Borrowing from your 401(k) is tax-free as long as you follow all the rules. This means repaying the loan on schedule or in full if you leave your employer. It also does not require a credit check and you repay the interest to your own account. As long as you repay the loan within about a year, the impact on your long-term earnings should be minimal. Remember that your employer may not allow you to make new contributions to your 401(k) while you are repaying a loan. This could slow your progress in growing a retirement nest egg.
Go to a pawn shop
Pawnbrokers offer secured loans with no credit checks or lengthy application process. You can receive cash on the spot by pledging an asset as collateral. Once you have repaid the loan and any fees by the agreed due date, you get your collateral back. If you cannot repay the loan on time, you lose any assets you have pledged.
Keep in mind that the cost of borrowing from a pawnbroker varies widely and is always higher than a traditional bank loan. Interest rates generally range from 5% to 25% per month (60% to 300% per year), depending on state law. There may also be storage and insurance costs included in the loan. The advantage is that if you can’t pay it back, you can walk away without incurring any new charges or damaging your credit.
Ask your family or friends
Finally, if sinking deeper into debt due to high fees and interest rates is a real concern, consider turning to a trusted family member or friend for financial assistance.
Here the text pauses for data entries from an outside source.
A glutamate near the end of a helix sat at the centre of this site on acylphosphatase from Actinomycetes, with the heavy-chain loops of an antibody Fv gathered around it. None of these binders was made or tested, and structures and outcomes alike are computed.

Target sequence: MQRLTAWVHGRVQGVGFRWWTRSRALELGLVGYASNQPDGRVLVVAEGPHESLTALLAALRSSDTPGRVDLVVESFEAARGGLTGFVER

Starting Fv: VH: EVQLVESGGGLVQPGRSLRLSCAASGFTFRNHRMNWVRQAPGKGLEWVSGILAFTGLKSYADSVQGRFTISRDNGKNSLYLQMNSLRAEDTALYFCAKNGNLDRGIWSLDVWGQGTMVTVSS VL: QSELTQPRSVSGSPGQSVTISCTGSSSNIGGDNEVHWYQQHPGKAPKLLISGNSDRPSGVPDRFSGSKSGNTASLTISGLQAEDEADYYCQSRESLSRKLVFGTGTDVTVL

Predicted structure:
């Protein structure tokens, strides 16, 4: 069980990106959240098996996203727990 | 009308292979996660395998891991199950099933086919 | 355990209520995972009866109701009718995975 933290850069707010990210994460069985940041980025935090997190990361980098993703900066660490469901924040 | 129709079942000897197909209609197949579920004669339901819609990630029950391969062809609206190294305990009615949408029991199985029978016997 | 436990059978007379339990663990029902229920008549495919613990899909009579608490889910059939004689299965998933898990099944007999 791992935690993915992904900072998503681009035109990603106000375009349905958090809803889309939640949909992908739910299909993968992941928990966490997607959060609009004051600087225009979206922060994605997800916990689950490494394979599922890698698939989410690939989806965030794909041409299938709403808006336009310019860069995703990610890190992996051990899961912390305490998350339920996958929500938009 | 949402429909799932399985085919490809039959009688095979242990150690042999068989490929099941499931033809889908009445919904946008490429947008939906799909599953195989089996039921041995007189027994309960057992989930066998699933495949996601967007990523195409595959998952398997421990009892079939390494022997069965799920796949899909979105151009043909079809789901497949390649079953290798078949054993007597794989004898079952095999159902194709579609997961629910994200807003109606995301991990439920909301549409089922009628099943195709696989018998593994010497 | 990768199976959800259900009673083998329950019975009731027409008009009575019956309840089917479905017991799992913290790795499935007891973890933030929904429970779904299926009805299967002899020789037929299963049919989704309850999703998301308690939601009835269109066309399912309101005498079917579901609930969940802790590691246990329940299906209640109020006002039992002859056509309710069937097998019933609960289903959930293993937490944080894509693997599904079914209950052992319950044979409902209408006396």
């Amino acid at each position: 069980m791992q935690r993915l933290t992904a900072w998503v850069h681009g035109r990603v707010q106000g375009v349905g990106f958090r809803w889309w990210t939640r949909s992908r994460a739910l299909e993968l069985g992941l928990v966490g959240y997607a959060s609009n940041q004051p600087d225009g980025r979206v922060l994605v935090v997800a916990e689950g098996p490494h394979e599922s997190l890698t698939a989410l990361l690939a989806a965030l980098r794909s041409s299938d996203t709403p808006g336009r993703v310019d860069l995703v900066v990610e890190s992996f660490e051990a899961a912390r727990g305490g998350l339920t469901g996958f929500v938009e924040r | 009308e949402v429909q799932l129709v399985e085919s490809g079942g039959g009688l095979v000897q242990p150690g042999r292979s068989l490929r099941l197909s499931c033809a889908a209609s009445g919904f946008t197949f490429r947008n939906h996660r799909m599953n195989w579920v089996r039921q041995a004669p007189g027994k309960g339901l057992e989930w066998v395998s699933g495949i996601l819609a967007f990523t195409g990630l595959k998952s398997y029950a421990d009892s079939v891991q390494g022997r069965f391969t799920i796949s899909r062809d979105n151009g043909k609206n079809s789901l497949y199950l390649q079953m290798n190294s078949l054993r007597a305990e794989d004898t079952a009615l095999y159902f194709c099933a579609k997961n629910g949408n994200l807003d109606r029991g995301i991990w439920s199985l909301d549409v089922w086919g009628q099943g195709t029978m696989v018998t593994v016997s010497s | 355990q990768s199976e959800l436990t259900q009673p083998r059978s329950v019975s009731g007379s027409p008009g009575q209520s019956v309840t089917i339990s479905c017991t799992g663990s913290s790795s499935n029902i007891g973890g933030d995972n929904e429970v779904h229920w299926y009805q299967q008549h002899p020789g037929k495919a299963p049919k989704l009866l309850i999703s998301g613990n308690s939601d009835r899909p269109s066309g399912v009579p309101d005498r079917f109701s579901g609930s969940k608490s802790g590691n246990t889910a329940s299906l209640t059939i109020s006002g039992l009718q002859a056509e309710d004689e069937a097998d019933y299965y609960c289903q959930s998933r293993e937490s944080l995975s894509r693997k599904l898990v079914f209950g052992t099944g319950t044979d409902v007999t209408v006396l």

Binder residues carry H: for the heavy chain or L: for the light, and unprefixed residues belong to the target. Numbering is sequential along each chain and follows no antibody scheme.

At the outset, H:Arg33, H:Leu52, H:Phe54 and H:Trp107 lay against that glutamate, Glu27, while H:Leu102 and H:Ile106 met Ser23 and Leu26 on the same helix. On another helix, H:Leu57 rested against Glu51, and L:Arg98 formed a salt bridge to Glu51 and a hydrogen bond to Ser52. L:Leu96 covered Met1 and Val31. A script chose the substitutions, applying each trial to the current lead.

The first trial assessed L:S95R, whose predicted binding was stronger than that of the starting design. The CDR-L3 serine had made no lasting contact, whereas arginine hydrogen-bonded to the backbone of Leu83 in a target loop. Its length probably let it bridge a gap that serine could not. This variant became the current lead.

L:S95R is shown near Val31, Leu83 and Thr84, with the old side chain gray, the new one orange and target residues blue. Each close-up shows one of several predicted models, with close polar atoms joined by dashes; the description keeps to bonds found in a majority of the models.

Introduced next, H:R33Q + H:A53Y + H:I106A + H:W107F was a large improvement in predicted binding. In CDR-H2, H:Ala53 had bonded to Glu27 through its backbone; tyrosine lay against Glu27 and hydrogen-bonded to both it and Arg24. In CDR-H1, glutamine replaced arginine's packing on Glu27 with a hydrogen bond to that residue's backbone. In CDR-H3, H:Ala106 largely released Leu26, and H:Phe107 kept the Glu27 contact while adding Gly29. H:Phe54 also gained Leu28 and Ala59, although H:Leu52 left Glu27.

This option can be difficult to navigate, but could be a good choice if it allows you to avoid the exorbitant interest and fees of a payday loan. Keep in mind, however, that borrowing money from a friend turns a personal relationship into a professional one. You need to be comfortable with the fact that you owe this person, and the relationship could turn sour if you don’t keep your end of the bargain. Your loved ones should only lend what they can afford to lose.